The novel ganaplacide/lumefantrine-SDF combination has the potential not only to clear malaria infection, including artemisinin-resistant strains, but also to block the transmission of the malaria parasite in a once-daily formulation. In an earlier Phase II open-label, randomised controlled study involving 524 adults and children with acute uncomplicated infection, the ganaplacide/lumefantrine-SDF combination demonstrated a cure rate similar to that of Coartem (i.e. ~95%), the gold standard choice to treat uncomplicated Plasmodium falciparum malaria. Planned to start in 2023, the large Phase III pivotal trial will compare the efficacy of ganaplacide/lumefantrine-SDF to the gold standard artemether-lumefantrine and will include partners in Burkina Faso, Mali, Gabon and Niger as well as other sites in sub-Saharan Africa.

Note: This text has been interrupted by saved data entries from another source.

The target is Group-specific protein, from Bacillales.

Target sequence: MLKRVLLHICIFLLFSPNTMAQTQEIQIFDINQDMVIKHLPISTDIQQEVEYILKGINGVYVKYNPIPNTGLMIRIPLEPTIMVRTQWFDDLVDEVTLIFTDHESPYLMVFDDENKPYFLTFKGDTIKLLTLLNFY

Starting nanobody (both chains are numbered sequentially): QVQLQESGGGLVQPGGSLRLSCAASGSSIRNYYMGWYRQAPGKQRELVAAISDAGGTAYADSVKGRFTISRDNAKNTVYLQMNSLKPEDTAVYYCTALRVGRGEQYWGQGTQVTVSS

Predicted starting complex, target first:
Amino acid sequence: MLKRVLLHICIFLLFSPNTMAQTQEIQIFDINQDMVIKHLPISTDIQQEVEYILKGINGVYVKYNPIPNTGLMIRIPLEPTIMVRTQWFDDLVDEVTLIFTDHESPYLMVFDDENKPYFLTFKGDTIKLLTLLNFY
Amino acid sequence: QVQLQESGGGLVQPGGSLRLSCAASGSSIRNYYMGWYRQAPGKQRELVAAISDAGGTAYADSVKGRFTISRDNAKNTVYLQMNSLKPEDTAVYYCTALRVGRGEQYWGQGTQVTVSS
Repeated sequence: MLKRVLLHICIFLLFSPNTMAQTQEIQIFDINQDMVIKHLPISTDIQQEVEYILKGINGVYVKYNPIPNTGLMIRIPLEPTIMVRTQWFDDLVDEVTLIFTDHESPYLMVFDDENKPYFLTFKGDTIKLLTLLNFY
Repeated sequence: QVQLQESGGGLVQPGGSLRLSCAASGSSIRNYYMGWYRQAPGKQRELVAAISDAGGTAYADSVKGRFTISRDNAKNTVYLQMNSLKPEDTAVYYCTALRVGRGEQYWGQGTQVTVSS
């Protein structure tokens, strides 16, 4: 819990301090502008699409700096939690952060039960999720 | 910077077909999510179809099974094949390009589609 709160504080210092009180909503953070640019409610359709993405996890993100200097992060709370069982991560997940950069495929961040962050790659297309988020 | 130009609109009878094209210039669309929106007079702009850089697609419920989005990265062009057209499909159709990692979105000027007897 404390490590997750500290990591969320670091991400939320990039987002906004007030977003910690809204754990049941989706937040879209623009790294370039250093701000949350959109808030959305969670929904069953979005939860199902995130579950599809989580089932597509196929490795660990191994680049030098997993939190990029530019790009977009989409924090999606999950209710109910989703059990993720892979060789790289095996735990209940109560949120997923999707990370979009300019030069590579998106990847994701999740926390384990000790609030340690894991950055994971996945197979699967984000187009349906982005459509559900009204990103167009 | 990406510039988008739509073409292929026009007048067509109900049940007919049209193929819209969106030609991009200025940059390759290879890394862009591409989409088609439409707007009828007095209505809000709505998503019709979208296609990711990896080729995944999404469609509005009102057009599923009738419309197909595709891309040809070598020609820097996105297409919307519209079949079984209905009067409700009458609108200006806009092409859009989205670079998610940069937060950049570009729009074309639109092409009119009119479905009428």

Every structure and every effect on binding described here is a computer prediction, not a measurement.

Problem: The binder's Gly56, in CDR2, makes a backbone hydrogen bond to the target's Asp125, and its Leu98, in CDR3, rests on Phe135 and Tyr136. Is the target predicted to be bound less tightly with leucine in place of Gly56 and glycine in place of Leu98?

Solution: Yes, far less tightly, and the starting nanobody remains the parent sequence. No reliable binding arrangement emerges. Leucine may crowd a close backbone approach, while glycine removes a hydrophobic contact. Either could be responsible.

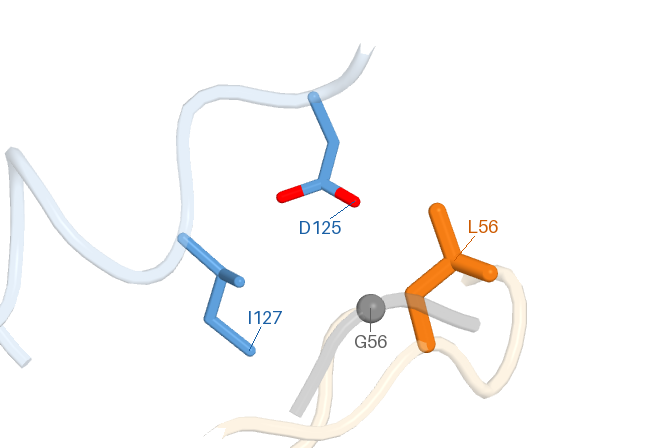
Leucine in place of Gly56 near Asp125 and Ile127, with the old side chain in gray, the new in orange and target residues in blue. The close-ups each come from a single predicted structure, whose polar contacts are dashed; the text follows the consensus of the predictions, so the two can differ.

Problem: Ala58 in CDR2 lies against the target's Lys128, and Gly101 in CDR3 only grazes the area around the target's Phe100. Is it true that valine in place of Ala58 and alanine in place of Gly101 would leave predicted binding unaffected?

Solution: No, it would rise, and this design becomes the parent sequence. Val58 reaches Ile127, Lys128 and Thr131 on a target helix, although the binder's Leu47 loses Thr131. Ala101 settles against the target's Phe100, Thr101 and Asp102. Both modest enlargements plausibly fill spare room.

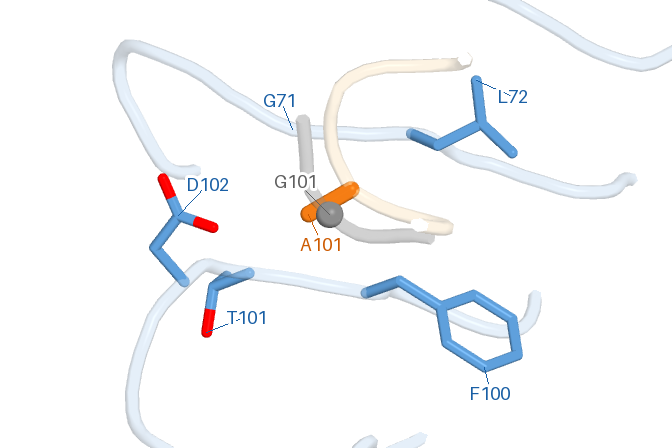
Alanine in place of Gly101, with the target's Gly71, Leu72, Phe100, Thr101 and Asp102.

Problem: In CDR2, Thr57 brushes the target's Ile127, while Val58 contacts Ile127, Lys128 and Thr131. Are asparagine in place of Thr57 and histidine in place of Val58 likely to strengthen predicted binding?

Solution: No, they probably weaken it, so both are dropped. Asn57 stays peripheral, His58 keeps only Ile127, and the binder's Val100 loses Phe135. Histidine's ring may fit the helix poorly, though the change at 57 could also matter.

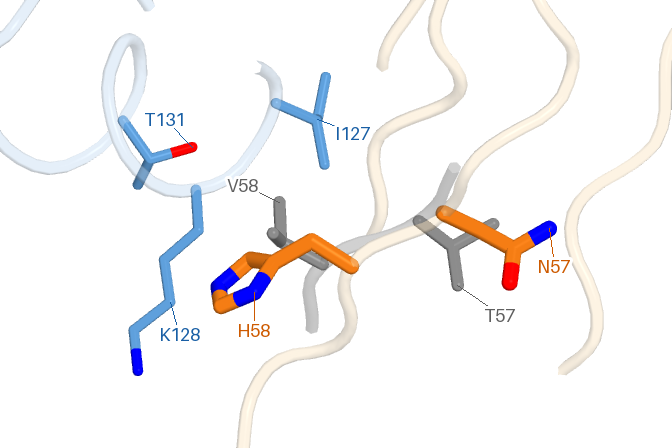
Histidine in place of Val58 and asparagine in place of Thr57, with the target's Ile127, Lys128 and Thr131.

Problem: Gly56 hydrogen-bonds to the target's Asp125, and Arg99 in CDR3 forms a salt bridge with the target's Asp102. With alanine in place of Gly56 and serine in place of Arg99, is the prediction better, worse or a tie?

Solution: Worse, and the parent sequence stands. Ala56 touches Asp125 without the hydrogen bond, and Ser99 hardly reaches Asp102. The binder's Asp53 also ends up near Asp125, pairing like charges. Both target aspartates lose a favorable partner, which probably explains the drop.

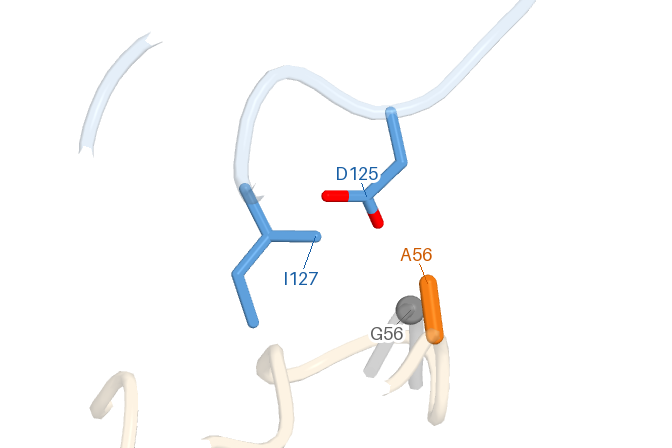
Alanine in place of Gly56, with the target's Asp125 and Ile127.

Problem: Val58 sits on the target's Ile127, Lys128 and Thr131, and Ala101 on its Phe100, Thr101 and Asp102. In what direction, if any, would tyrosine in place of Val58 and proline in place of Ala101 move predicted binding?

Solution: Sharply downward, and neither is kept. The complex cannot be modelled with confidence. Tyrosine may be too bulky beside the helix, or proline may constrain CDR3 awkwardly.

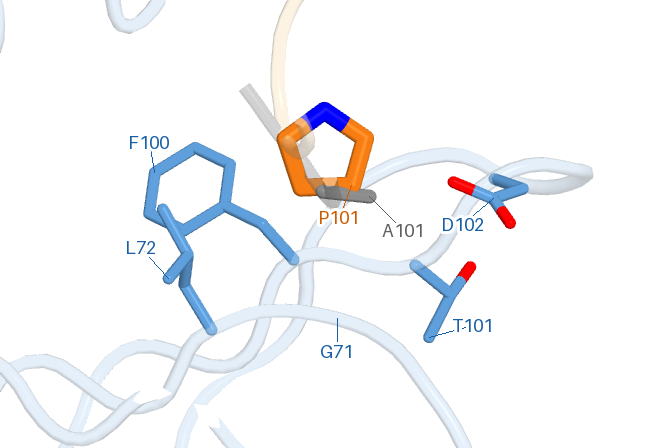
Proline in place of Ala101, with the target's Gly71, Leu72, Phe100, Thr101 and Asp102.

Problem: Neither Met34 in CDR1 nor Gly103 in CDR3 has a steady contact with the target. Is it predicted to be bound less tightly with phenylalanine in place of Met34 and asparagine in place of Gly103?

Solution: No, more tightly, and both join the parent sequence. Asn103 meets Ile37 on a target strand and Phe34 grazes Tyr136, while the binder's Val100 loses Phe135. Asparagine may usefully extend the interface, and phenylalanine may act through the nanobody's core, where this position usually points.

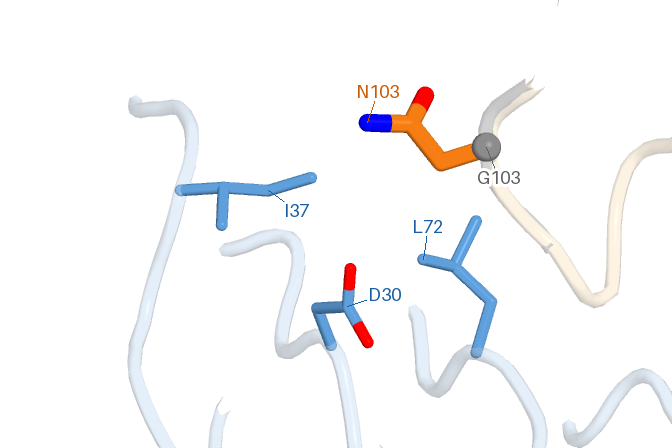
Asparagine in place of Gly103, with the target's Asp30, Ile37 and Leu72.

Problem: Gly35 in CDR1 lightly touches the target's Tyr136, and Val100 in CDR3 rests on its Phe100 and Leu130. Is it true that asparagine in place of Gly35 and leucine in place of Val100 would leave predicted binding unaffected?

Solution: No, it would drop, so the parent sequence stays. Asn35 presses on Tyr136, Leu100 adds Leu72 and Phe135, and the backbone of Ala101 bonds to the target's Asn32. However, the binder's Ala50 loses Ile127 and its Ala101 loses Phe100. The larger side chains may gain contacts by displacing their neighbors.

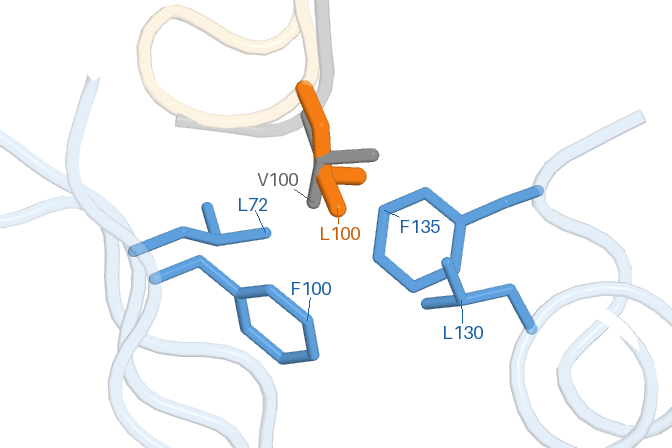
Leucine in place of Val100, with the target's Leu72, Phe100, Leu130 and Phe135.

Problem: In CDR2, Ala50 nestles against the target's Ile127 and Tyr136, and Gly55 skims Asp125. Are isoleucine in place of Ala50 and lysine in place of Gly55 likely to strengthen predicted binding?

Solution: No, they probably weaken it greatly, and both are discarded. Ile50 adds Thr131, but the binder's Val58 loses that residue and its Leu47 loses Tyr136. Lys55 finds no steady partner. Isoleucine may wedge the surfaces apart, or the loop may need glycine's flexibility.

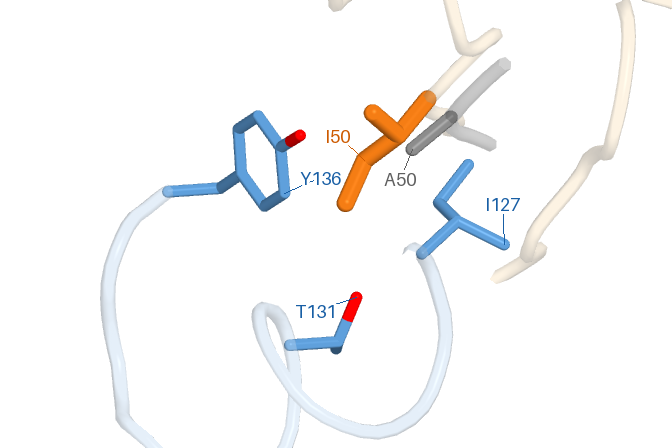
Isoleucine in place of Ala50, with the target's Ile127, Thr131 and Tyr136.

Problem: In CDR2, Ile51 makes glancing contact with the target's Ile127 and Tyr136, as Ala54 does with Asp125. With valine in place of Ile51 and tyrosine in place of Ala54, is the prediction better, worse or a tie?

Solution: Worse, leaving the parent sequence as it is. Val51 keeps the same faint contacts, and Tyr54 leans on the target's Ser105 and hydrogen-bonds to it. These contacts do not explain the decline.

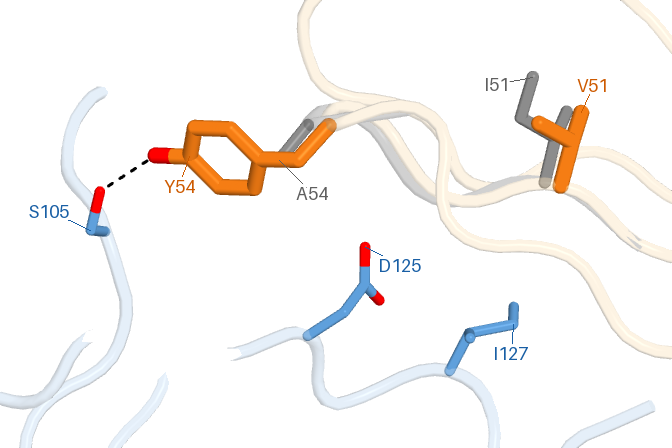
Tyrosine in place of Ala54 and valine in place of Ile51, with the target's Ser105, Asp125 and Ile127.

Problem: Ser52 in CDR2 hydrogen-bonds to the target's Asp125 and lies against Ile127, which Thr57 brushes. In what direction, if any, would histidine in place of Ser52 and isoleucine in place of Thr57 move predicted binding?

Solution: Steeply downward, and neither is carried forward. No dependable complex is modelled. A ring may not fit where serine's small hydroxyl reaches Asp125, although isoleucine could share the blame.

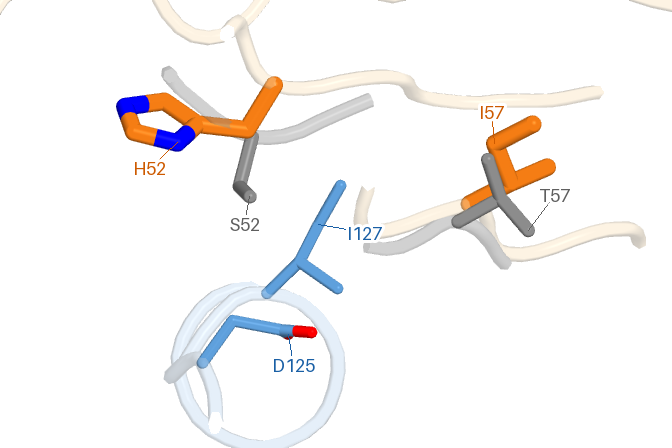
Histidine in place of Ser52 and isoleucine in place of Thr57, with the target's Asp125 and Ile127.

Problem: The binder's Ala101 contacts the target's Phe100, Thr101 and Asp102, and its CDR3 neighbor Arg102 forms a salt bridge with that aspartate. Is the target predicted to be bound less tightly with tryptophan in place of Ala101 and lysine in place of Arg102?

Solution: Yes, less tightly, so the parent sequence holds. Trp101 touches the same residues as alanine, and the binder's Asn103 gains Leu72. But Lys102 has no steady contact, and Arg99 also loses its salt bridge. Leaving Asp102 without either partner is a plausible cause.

The WANECAM 2 consortium is a collaboration of ten academic institutions, in collaboration with a pharmaceutical company, Novartis AG, and a not-for-profit product development partnership (PDP), Medicines for Malaria Venture. The Phase II and III trials of the WANECAM 2 consortium not only aim to contribute to accelerating the development of the ganaplacide/lumefantrine novel combination for the treatment of uncomplicated malaria, but also include activities around capacity building (e.g. training and infrastructure development) to improve the research capabilities in West African institutions. The WANECAM consortium receives funding from the EDCTP2 programme, which is supported under Horizon 2020, the European Union’s Framework Programme for Research & Innovation.